Recorded data.
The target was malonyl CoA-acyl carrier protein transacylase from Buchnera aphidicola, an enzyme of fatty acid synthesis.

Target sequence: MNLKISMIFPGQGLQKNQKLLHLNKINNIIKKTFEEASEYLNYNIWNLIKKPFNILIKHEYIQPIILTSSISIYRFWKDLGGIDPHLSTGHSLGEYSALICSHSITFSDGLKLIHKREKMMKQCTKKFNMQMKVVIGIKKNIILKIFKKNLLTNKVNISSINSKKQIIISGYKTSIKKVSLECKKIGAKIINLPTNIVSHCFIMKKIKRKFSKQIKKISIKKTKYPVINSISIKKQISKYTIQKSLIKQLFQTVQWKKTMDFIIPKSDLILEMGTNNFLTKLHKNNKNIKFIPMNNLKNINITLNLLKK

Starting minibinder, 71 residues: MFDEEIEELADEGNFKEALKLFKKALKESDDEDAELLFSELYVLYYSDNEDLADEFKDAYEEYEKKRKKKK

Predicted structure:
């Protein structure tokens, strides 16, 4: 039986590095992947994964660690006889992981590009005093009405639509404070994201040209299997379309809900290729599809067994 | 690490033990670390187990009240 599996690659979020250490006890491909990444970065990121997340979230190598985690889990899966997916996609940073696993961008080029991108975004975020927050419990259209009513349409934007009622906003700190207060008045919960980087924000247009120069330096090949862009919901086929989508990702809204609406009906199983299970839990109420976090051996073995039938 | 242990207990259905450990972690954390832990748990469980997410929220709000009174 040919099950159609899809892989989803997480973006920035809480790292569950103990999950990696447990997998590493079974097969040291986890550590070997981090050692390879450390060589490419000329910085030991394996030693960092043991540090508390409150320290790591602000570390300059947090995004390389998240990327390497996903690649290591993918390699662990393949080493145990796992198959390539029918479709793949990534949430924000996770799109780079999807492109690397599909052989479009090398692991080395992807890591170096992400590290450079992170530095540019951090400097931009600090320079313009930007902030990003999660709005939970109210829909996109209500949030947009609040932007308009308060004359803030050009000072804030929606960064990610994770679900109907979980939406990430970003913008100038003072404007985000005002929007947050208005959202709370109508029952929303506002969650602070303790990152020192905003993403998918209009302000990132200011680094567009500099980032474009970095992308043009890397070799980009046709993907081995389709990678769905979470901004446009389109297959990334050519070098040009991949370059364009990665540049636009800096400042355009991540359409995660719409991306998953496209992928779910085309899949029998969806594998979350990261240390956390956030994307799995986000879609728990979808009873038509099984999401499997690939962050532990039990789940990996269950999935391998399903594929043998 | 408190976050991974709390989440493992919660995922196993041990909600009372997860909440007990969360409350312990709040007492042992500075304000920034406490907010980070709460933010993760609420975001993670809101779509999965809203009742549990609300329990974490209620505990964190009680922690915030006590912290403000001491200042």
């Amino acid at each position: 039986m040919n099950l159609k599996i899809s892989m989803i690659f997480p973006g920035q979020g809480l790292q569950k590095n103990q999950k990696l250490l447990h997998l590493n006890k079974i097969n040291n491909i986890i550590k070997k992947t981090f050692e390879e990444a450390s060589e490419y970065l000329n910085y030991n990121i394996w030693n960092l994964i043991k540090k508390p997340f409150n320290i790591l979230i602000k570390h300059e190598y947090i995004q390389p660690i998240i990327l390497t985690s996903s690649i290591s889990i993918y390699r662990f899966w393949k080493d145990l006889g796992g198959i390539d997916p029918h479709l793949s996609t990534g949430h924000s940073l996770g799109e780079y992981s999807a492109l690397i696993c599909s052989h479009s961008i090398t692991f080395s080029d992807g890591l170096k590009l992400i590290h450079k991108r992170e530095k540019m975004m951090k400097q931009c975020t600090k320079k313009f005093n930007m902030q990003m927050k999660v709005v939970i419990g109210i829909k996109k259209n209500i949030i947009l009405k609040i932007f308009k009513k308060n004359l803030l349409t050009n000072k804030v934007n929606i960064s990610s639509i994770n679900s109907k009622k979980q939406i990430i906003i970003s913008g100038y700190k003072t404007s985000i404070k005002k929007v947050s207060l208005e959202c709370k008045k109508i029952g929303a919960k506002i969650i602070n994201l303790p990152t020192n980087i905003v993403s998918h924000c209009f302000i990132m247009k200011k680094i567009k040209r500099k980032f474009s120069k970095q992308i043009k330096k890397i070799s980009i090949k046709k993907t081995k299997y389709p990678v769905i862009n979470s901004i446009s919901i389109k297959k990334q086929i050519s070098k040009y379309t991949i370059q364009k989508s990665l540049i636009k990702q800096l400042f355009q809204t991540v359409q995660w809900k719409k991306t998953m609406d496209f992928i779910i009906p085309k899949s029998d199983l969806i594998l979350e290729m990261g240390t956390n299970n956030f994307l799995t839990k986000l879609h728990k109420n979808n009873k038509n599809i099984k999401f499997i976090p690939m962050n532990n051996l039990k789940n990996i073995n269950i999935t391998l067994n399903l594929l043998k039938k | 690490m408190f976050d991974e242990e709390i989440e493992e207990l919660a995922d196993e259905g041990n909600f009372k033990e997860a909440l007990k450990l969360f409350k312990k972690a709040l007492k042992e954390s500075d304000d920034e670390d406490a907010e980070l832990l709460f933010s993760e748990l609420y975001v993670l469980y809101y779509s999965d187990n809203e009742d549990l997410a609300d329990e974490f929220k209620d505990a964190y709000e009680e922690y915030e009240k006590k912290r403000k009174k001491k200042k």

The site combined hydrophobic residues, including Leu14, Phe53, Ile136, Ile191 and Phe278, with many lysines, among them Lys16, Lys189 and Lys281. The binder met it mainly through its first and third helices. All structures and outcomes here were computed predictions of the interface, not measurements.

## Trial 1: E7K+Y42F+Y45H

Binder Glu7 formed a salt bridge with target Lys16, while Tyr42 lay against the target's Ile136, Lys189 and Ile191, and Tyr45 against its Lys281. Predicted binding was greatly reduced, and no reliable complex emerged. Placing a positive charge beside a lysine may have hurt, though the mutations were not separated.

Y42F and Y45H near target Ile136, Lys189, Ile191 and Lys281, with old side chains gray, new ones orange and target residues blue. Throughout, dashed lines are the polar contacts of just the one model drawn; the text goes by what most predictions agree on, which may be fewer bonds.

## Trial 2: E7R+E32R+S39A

Directions. Please copy each line of the material that contains the word "residues".

Expected answer.
Starting minibinder, 71 residues: MFDEEIEELADEGNFKEALKLFKKALKESDDEDAELLFSELYVLYYSDNEDLADEFKDAYEEYEKKRKKKK
The site combined hydrophobic residues, including Leu14, Phe53, Ile136, Ile191 and Phe278, with many lysines, among them Lys16, Lys189 and Lys281. The binder met it mainly through its first and third helices. All structures and outcomes here were computed predictions of the interface, not measurements.
Y42F and Y45H near target Ile136, Lys189, Ile191 and Lys281, with old side chains gray, new ones orange and target residues blue. Throughout, dashed lines are the polar contacts of just the one model drawn; the text goes by what most predictions agree on, which may be fewer bonds.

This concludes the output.